Turkey plant worker Erika Reyes, 19, said she hasn't made up her mind. She's upset with Obama, but knows little about Romney.
"Obama has been saying what he wants to do, but he didn't do it once he was elected," said Reyes, sitting on a downtown bench with her 7-month-old daughter. "People actually believed in him, and I don't know what to think now."
Obama easily carried Iowa in 2008, but the state voted heavily Republican in midterm elections two years later. Republican George W. Bush barely won the state in 2004, after Democrat Al Gore narrowly defeated him in 2000.
Obama volunteers cite the president's program to help young illegal immigrants, the health care reform law and increases in college aid as good for Latinos. Republicans argue that Romney can boost the economy, noting high unemployment rates among Latinos, and appeal to Latinos on conservative social issues such as abortion.
"Both parties understand the numbers," said Mark LeRette, the GOP chairman in Muscatine County, which has one of the state's largest Latino populations. "This could be a close election, and that's going to be a cross-section that could help decide it."
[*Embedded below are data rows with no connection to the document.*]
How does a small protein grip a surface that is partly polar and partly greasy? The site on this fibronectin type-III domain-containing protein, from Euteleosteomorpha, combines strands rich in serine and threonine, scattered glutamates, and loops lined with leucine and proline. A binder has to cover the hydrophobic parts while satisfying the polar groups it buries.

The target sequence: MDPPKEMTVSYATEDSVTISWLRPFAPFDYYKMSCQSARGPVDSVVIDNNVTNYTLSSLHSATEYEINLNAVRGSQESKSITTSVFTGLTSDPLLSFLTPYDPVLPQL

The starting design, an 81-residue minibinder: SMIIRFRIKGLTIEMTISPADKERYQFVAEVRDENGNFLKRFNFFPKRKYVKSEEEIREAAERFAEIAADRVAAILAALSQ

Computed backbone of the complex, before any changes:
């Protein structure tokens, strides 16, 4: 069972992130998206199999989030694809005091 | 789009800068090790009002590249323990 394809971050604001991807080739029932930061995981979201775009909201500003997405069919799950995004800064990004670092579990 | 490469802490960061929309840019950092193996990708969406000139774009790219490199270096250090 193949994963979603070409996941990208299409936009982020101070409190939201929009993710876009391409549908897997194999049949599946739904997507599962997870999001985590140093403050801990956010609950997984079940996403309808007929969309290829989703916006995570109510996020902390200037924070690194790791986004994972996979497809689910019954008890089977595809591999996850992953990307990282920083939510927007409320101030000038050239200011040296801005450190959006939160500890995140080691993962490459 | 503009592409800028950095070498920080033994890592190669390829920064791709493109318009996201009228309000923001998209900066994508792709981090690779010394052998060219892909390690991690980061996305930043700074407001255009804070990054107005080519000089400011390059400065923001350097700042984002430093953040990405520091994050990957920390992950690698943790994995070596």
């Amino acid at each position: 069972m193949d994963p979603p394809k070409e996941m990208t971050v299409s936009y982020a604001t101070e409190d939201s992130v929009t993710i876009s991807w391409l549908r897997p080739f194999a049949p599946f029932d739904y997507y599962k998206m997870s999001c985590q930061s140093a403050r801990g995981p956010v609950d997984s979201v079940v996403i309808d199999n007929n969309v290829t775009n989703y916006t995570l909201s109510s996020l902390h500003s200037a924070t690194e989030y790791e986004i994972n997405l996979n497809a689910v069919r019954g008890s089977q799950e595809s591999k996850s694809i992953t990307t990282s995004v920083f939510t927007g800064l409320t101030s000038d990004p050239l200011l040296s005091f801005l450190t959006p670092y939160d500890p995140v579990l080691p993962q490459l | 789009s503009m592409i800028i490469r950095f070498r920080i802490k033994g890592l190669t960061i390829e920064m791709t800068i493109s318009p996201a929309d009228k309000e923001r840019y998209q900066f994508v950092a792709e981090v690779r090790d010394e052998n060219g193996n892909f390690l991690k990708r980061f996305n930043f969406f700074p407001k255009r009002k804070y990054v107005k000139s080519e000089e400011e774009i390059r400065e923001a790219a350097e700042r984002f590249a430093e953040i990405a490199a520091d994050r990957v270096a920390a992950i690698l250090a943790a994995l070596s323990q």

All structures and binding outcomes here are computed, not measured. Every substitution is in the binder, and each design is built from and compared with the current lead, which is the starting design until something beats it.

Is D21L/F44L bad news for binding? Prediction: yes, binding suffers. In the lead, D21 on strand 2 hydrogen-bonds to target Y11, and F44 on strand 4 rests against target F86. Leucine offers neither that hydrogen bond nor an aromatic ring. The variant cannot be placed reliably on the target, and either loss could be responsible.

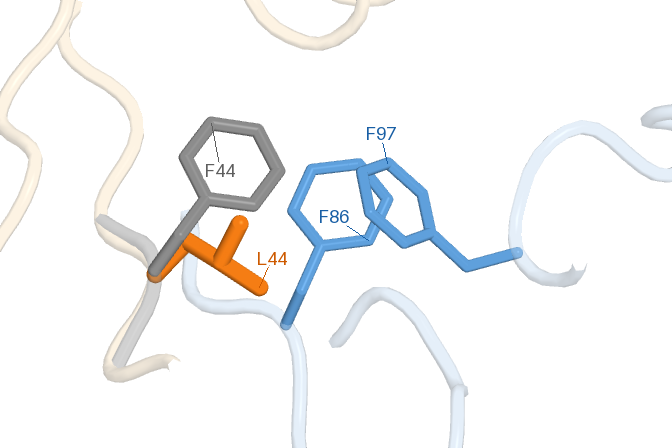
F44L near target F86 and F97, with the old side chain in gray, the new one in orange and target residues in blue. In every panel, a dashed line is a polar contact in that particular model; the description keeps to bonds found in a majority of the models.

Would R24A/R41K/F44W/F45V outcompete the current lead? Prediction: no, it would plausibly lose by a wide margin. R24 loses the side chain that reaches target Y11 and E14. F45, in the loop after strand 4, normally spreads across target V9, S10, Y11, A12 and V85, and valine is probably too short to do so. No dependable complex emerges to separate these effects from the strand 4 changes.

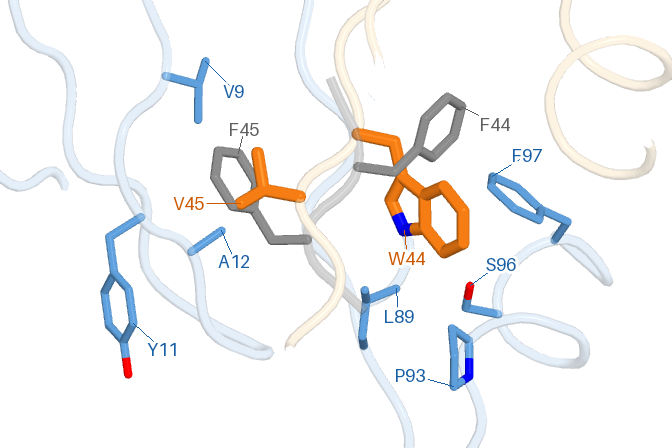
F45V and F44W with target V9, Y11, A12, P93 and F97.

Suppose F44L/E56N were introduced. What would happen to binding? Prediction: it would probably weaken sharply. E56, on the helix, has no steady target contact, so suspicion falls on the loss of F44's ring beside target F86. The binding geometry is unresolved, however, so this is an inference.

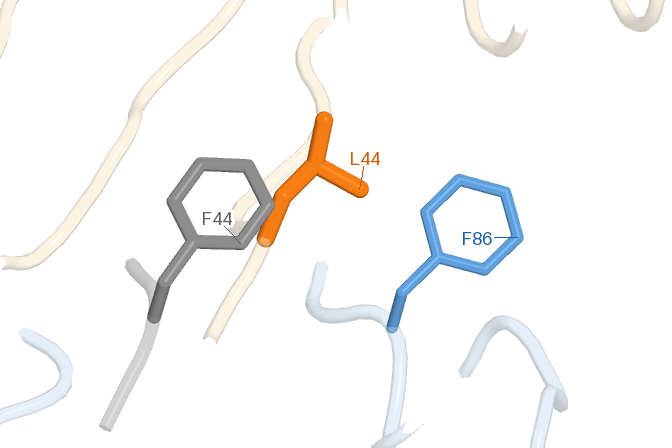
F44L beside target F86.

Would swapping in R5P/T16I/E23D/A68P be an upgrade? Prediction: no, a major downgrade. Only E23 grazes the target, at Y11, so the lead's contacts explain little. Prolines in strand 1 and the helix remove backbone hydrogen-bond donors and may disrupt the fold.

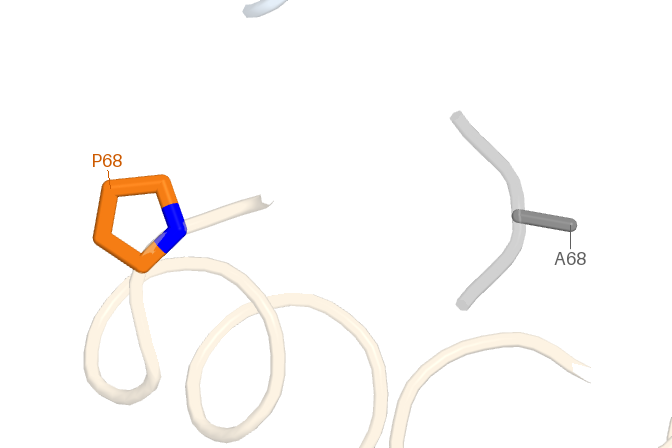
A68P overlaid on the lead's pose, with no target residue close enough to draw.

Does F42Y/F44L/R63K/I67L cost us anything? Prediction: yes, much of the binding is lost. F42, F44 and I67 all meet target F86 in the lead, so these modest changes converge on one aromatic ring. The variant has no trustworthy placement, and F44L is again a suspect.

LeRette, who hands out bilingual campaign literature at the county fair and summer parades, calls Latinos "a naturally conservative community." He hopes Republicans are doing enough to court Latino voters.
For many Latinos, the choice will be between a president they feel has ignored them and a challenger who could be worse, said Ila Plasencia, 85, of West Des Moines.
"I'm not happy with either one, but if Mitt Romney gets in, I think it's going to be hell for the Latinos. He wants to do a lot of things that is contrary to what we want," said Plasencia, an influential community activist who runs a nonprofit that helps new citizens and promotes education.
Obama is trying to patch up hard feelings. In a three-day trip to Iowa in August, he had a campaign rally in Marshalltown, a city of 28,000 with a sizable Latino population. His campaign created a council of 26 Latino leaders to mobilize voters.
LULAC, a nonpartisan group, is contacting Hispanic voters and asking them to help find family members to register. Organizers will set up booths at upcoming Latino festivals in Cedar Rapids, Davenport and Fort Madison. The goal of signing up another 15,000 Latino voters should be achievable, said LULAC state director Joe Henry.
"When it comes to the Latino community in Iowa, neither political party has ever done an aggressive campaign like this," he said. "It's significant for us, and I think it's significant for the election."